La battaglia di Firenze
Il
fascismo fiorentino aveva ricomposto le sue divisioni nel gennaio del
1921, sotto la guida del marchese Perrone Compagni, il "granduca di
Toscana",e del tenente Tullio Tamburini, il "grande bastonatore", per
dedicarsi all'attività intimidatoria contro le amministrazioni
socialiste. Il 26 gennaio i fascisti distrussero la tipografia della "Difesa"in via Laura. Il
27 febbraio, alle 18, un gruppo di quattro squadristi entra in via
Taddea 2 -sede del Sindacato ferrovieri, della Lega proletaria dei
mutilati, invalidi e reduci di guerra, della Federazione provinciale
comunista- mentre altri quattro aspettano vigilando la strada.
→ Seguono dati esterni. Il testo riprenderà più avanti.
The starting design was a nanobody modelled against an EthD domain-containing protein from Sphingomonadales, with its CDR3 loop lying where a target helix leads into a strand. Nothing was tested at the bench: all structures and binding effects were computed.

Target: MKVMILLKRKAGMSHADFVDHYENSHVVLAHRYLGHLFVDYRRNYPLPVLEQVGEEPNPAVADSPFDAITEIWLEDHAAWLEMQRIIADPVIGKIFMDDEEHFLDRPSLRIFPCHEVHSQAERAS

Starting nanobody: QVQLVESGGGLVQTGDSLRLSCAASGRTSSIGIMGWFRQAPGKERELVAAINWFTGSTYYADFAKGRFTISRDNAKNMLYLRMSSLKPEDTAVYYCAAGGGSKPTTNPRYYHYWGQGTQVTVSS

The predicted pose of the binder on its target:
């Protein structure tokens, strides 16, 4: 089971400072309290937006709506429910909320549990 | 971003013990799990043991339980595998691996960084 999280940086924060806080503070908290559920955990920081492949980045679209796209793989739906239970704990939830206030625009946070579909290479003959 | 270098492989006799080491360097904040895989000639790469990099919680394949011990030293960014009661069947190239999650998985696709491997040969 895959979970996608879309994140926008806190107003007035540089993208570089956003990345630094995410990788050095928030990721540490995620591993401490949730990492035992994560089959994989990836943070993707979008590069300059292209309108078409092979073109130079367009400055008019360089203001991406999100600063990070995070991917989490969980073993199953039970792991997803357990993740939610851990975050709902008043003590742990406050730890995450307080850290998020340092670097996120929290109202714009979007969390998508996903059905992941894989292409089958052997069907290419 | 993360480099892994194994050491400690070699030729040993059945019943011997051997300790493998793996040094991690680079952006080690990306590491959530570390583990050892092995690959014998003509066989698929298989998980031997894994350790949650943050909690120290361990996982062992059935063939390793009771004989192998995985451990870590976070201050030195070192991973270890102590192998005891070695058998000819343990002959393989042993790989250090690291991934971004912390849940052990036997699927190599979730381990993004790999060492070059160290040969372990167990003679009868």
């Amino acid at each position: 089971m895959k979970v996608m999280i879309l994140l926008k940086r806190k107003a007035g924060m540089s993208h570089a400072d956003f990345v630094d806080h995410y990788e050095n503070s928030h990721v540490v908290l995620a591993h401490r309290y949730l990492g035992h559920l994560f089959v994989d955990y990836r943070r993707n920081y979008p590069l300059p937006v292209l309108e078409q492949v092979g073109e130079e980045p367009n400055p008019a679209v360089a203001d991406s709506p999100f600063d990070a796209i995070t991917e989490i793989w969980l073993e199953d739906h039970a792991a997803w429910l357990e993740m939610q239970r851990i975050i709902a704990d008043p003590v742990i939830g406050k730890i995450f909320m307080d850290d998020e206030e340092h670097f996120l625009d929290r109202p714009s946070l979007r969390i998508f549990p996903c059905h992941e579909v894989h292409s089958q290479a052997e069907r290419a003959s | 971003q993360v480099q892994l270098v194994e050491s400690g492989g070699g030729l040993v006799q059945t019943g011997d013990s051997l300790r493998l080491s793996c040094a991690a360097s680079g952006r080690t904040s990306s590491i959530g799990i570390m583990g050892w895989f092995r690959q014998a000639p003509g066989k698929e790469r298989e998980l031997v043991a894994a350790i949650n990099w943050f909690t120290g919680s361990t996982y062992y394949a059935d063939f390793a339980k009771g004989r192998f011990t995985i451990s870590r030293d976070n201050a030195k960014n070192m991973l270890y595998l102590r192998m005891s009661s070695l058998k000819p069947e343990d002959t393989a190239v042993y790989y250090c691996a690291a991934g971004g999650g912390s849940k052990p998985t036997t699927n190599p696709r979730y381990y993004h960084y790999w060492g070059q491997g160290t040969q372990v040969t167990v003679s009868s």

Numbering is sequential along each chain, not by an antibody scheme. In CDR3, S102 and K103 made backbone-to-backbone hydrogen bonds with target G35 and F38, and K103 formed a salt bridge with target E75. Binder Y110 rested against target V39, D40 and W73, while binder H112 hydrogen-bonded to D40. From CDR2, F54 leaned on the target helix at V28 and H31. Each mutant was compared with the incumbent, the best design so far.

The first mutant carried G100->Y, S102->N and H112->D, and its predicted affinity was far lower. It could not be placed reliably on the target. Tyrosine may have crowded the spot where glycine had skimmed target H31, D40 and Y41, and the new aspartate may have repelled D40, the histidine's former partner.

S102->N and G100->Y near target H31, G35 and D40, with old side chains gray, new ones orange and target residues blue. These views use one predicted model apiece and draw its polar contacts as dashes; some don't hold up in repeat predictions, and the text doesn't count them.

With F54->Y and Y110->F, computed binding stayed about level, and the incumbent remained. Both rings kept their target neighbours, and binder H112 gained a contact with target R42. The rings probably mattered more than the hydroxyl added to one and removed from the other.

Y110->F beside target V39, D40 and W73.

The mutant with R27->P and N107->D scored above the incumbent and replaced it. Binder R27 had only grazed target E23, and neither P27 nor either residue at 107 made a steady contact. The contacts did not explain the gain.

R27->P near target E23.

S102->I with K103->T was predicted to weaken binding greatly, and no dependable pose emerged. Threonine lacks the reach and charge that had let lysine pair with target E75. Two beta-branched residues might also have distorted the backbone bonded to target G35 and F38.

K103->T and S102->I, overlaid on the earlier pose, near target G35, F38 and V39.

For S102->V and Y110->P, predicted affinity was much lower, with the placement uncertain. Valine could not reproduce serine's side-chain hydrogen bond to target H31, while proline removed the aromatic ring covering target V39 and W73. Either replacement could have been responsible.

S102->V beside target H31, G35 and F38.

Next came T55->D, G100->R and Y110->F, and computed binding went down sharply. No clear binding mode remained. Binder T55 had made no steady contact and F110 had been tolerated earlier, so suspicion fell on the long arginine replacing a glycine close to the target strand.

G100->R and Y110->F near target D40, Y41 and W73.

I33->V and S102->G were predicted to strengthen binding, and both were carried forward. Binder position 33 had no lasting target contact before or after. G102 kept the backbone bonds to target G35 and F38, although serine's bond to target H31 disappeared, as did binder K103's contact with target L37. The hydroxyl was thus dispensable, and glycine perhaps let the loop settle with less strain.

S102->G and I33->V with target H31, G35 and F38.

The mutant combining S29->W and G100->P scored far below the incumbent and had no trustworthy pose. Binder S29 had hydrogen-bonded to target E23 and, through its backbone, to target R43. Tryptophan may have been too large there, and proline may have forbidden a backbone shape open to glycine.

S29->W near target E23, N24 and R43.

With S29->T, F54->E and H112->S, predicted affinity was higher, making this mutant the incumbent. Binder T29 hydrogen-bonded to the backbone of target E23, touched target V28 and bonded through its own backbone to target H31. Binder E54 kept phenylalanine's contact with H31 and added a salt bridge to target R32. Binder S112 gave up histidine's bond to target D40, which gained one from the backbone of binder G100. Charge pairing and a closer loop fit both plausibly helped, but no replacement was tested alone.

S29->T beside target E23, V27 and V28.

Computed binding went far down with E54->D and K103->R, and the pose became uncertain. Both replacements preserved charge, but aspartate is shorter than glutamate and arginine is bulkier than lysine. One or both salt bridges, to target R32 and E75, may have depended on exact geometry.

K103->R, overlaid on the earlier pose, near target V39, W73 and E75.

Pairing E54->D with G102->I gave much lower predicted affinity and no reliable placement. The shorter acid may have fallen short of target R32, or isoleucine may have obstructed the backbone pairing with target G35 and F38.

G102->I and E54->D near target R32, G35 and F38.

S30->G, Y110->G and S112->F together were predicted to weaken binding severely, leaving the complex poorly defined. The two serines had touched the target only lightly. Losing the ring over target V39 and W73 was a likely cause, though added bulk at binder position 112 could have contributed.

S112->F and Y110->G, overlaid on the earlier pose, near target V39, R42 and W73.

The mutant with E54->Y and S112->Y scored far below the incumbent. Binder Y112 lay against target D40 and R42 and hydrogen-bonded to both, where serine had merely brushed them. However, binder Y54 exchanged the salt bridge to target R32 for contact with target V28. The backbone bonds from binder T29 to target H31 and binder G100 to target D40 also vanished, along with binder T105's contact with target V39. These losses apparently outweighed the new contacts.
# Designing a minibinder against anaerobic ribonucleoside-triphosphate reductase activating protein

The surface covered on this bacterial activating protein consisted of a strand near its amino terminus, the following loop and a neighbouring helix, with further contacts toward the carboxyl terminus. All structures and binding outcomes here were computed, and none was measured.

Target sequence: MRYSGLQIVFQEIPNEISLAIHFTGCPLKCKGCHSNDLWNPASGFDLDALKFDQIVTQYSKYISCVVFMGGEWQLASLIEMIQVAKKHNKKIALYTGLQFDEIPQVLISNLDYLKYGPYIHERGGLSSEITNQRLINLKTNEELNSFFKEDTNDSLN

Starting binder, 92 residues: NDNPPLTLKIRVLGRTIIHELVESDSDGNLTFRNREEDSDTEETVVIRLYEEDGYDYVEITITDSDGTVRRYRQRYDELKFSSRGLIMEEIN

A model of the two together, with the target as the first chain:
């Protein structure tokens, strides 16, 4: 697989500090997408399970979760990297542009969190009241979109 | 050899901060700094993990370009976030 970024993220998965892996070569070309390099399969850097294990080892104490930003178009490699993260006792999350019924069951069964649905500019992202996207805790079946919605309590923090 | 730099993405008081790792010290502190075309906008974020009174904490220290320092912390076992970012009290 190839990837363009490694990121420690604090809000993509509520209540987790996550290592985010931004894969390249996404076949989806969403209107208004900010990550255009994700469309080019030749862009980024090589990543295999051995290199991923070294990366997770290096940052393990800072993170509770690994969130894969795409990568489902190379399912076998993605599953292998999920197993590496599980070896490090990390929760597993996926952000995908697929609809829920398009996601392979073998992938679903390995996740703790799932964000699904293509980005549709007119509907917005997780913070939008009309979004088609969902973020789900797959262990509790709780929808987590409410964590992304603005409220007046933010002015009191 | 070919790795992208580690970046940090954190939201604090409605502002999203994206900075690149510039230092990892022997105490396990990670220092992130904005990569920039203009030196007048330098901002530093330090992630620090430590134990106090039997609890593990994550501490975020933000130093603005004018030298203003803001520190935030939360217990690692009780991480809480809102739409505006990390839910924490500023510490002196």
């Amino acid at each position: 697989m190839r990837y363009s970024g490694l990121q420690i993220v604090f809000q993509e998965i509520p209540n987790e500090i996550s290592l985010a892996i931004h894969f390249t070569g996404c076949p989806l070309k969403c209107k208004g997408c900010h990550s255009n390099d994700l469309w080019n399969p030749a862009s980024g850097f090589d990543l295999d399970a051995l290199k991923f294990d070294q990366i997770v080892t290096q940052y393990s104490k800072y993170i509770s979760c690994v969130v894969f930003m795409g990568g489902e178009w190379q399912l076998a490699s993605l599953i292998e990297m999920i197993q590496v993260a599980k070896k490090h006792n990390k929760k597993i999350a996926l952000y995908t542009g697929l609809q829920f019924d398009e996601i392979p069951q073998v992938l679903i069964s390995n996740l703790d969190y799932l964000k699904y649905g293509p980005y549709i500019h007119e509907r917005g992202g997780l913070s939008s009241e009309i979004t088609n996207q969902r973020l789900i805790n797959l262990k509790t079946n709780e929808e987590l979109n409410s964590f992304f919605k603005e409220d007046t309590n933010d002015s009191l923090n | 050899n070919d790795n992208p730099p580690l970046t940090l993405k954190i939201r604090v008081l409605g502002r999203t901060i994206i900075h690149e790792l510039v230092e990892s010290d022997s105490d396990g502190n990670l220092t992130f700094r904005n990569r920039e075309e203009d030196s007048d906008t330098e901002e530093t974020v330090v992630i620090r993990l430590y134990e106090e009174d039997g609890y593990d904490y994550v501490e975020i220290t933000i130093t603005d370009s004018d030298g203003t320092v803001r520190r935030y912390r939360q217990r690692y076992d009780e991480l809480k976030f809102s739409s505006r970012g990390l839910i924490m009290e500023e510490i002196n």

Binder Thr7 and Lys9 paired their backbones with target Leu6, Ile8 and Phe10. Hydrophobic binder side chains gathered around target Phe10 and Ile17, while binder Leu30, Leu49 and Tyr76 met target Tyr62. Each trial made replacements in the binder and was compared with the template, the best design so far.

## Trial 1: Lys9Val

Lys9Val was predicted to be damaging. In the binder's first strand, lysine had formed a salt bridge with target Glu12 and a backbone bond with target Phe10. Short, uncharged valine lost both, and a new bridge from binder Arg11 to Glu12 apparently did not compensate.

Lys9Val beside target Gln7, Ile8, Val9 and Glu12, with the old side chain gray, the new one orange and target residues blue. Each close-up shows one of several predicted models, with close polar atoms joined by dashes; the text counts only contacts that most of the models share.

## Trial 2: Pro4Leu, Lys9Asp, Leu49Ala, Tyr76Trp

Il primo
gruppo spara quattro colpi di rivoltella contro Spartaco Lavagnini, due
alla testa, un altro al petto, il quarto alla schiena. Una sigaretta
accesa posta dagli assassini tra le labbra del cadavere mostra il
disprezzo per l'avversario.
I ferrovieri, appena diffusa la notizia
della morte di Spartaco Lavagnini, proclamano lo sciopero: i treni
restano bloccati a Rifredi, al Campo di Marte e a San Donnino.Il 28
febbraio lo sciopero si estende alle altre categorie e si diffonde nella
provincia fiorentina. Prende avvio la cosiddetta battaglia di Firenze,
con i tumulti in San Frediano, dove si alzano barricate.
A
Scandicci si sa che i fascisti verranno per occuparla; la popolazione,
riunita in piazza, decide di difendere il paese, i contadini barricano
il ponte a Greve, all'ingresso del paese. Quando si presenta un camion
di carabinieri, questi reagiscono come possono. Una colonna
d'artiglieria, dotata di pezzi da campagna (una batteria da 75) e di
autoblindo, provvede a soffocare la rivolta. Poi, ad ordine
ristabilito, intervengono i fascisti per la spedizione punitiva
esemplare.
Il 1° marzo del 1921 due camion di marinai in borghese,
scortati da due carabinieri, vengono mandati da Livorno a Firenze per
sostituire i ferrovieri in sciopero. Nell'attraversamento di Empoli,
scambiati per fascisti, vengono attaccati. Il giorno dopo Empoli, sotto
la guida di Tamburini e Frullini, viene occupata militarmente, poi, il 3
marzo viene occupata anche Santa Croce. Il 4 marzo le squadre muovono
all'occupazione di Fucecchio, realizzata dopo un giorno di duri e
sanguinosi combattimenti.
Il 2 marzo, la direzione del PCd'I lancia un appello alla resistenza e all'organizzazione.
La
battaglia di Firenze si chiude con un bilancio di diversi morti e
feriti. Politicamente è siglata l'alleanza tra le istituzioni, il
fascismo e la classe dirigente dell'economia.
Verso la marcia su Roma
Successivamente
si apriva una fase di duri scontri nelle piazze tra lo squadrismo che
si potenziava e gli antifascisti -in squadre di arditi del popolo, cui
parteciparono comunisti, socialisti e repubblicani- per la difesa delle
città, dei municipi, delle camere del lavoro. I fascisti con le minacce
e le incursioni puntavano a conquistare con la forza amministrazioni
locali ed istituzioni operaie. In
larga parte la classe dirigente era orientata a vedere nel fascismo un
male necessario -per soffocare il disordine sociale- ma passeggero e
riassorbibile. Tale fu la posizione del "Corriere della Sera" e di
influenti esponenti della cultura liberale. Simile fu anche la posizione
politica di Giolitti che, nelle successive elezioni del maggio 1921,
puntò sui cosiddetti blocchi nazionali, comprendenti i nazionalisti e i
fascisti. Il risultato dei candidati nazionalisti e fascisti (eletti in
35 alla Camera) decretò la sconfitta politica di Giolitti. Il successivo
governo Bonomi ricercò un accordo. Nell'agosto del 1921 ottenne un
patto siglato da Mussolini e Turati. Il patto fu rapidamente sconfessato
dai capi dello squadrismo(dal novembre 1921 Partito Nazionale Fascista)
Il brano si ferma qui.